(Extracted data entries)
•••••
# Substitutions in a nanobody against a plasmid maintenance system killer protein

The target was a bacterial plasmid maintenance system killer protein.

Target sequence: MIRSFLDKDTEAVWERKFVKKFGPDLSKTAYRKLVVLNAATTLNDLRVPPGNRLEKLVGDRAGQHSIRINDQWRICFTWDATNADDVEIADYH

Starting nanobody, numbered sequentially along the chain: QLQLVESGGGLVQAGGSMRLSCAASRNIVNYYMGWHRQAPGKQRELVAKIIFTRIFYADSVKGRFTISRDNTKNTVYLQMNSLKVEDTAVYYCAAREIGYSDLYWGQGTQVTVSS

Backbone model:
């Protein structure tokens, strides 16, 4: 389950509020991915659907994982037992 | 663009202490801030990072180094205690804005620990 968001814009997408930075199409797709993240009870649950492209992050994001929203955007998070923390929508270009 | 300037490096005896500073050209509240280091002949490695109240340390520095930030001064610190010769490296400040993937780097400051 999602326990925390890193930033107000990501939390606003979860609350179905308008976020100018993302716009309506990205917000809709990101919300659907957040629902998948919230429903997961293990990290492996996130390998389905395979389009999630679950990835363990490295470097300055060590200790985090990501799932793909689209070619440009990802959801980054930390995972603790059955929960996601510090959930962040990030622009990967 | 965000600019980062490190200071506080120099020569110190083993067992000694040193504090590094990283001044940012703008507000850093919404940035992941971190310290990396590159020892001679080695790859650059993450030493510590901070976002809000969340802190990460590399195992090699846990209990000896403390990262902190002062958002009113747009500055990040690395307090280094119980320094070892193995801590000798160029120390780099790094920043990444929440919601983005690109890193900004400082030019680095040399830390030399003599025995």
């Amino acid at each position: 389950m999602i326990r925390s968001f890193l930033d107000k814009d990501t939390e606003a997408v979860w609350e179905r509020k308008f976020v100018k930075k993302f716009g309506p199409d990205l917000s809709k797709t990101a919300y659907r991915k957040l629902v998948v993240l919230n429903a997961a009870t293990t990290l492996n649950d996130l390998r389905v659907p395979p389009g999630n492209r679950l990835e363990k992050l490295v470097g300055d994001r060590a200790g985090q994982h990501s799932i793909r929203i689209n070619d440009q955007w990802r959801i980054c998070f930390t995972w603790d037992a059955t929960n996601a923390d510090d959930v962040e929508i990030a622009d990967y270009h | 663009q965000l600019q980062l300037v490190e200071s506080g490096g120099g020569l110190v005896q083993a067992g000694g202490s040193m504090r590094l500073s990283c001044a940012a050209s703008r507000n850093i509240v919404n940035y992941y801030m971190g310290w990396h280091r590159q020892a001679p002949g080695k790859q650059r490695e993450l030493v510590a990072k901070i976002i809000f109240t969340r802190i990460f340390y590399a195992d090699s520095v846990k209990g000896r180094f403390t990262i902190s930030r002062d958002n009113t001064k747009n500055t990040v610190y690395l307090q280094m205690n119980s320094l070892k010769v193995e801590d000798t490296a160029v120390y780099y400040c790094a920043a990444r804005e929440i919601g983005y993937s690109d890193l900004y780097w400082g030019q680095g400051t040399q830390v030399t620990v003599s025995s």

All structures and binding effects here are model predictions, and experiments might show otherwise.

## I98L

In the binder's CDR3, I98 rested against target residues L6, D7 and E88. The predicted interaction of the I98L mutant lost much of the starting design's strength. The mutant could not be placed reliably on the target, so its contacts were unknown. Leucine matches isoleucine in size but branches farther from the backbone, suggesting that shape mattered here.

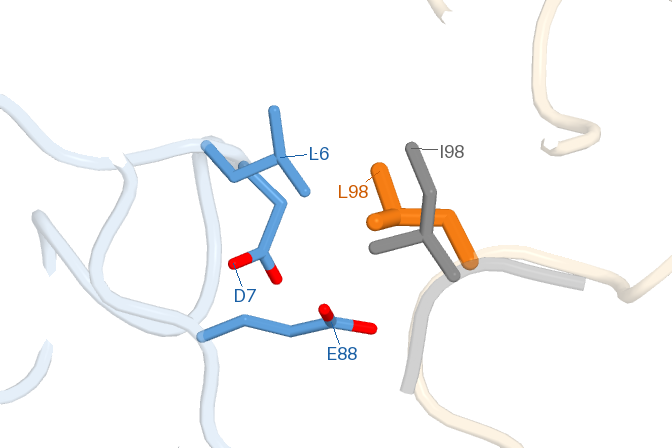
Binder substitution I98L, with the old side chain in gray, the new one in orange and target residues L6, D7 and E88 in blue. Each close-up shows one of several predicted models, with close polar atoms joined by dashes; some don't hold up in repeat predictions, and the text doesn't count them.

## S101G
•••••
Required action - The entries are to be reproduced exactly, excluding any pictures they contain.

Solution to this problem -
# Substitutions in a nanobody against a plasmid maintenance system killer protein

The target was a bacterial plasmid maintenance system killer protein.

Target sequence: MIRSFLDKDTEAVWERKFVKKFGPDLSKTAYRKLVVLNAATTLNDLRVPPGNRLEKLVGDRAGQHSIRINDQWRICFTWDATNADDVEIADYH

Starting nanobody, numbered sequentially along the chain: QLQLVESGGGLVQAGGSMRLSCAASRNIVNYYMGWHRQAPGKQRELVAKIIFTRIFYADSVKGRFTISRDNTKNTVYLQMNSLKVEDTAVYYCAAREIGYSDLYWGQGTQVTVSS

Backbone model:
């Protein structure tokens, strides 16, 4: 389950509020991915659907994982037992 | 663009202490801030990072180094205690804005620990 968001814009997408930075199409797709993240009870649950492209992050994001929203955007998070923390929508270009 | 300037490096005896500073050209509240280091002949490695109240340390520095930030001064610190010769490296400040993937780097400051 999602326990925390890193930033107000990501939390606003979860609350179905308008976020100018993302716009309506990205917000809709990101919300659907957040629902998948919230429903997961293990990290492996996130390998389905395979389009999630679950990835363990490295470097300055060590200790985090990501799932793909689209070619440009990802959801980054930390995972603790059955929960996601510090959930962040990030622009990967 | 965000600019980062490190200071506080120099020569110190083993067992000694040193504090590094990283001044940012703008507000850093919404940035992941971190310290990396590159020892001679080695790859650059993450030493510590901070976002809000969340802190990460590399195992090699846990209990000896403390990262902190002062958002009113747009500055990040690395307090280094119980320094070892193995801590000798160029120390780099790094920043990444929440919601983005690109890193900004400082030019680095040399830390030399003599025995």
């Amino acid at each position: 389950m999602i326990r925390s968001f890193l930033d107000k814009d990501t939390e606003a997408v979860w609350e179905r509020k308008f976020v100018k930075k993302f716009g309506p199409d990205l917000s809709k797709t990101a919300y659907r991915k957040l629902v998948v993240l919230n429903a997961a009870t293990t990290l492996n649950d996130l390998r389905v659907p395979p389009g999630n492209r679950l990835e363990k992050l490295v470097g300055d994001r060590a200790g985090q994982h990501s799932i793909r929203i689209n070619d440009q955007w990802r959801i980054c998070f930390t995972w603790d037992a059955t929960n996601a923390d510090d959930v962040e929508i990030a622009d990967y270009h | 663009q965000l600019q980062l300037v490190e200071s506080g490096g120099g020569l110190v005896q083993a067992g000694g202490s040193m504090r590094l500073s990283c001044a940012a050209s703008r507000n850093i509240v919404n940035y992941y801030m971190g310290w990396h280091r590159q020892a001679p002949g080695k790859q650059r490695e993450l030493v510590a990072k901070i976002i809000f109240t969340r802190i990460f340390y590399a195992d090699s520095v846990k209990g000896r180094f403390t990262i902190s930030r002062d958002n009113t001064k747009n500055t990040v610190y690395l307090q280094m205690n119980s320094l070892k010769v193995e801590d000798t490296a160029v120390y780099y400040c790094a920043a990444r804005e929440i919601g983005y993937s690109d890193l900004y780097w400082g030019q680095g400051t040399q830390v030399t620990v003599s025995s």

All structures and binding effects here are model predictions, and experiments might show otherwise.

## I98L

In the binder's CDR3, I98 rested against target residues L6, D7 and E88. The predicted interaction of the I98L mutant lost much of the starting design's strength. The mutant could not be placed reliably on the target, so its contacts were unknown. Leucine matches isoleucine in size but branches farther from the backbone, suggesting that shape mattered here.

Binder substitution I98L, with the old side chain in gray, the new one in orange and target residues L6, D7 and E88 in blue. Each close-up shows one of several predicted models, with close polar atoms joined by dashes; some don't hold up in repeat predictions, and the text doesn't count them.

## S101G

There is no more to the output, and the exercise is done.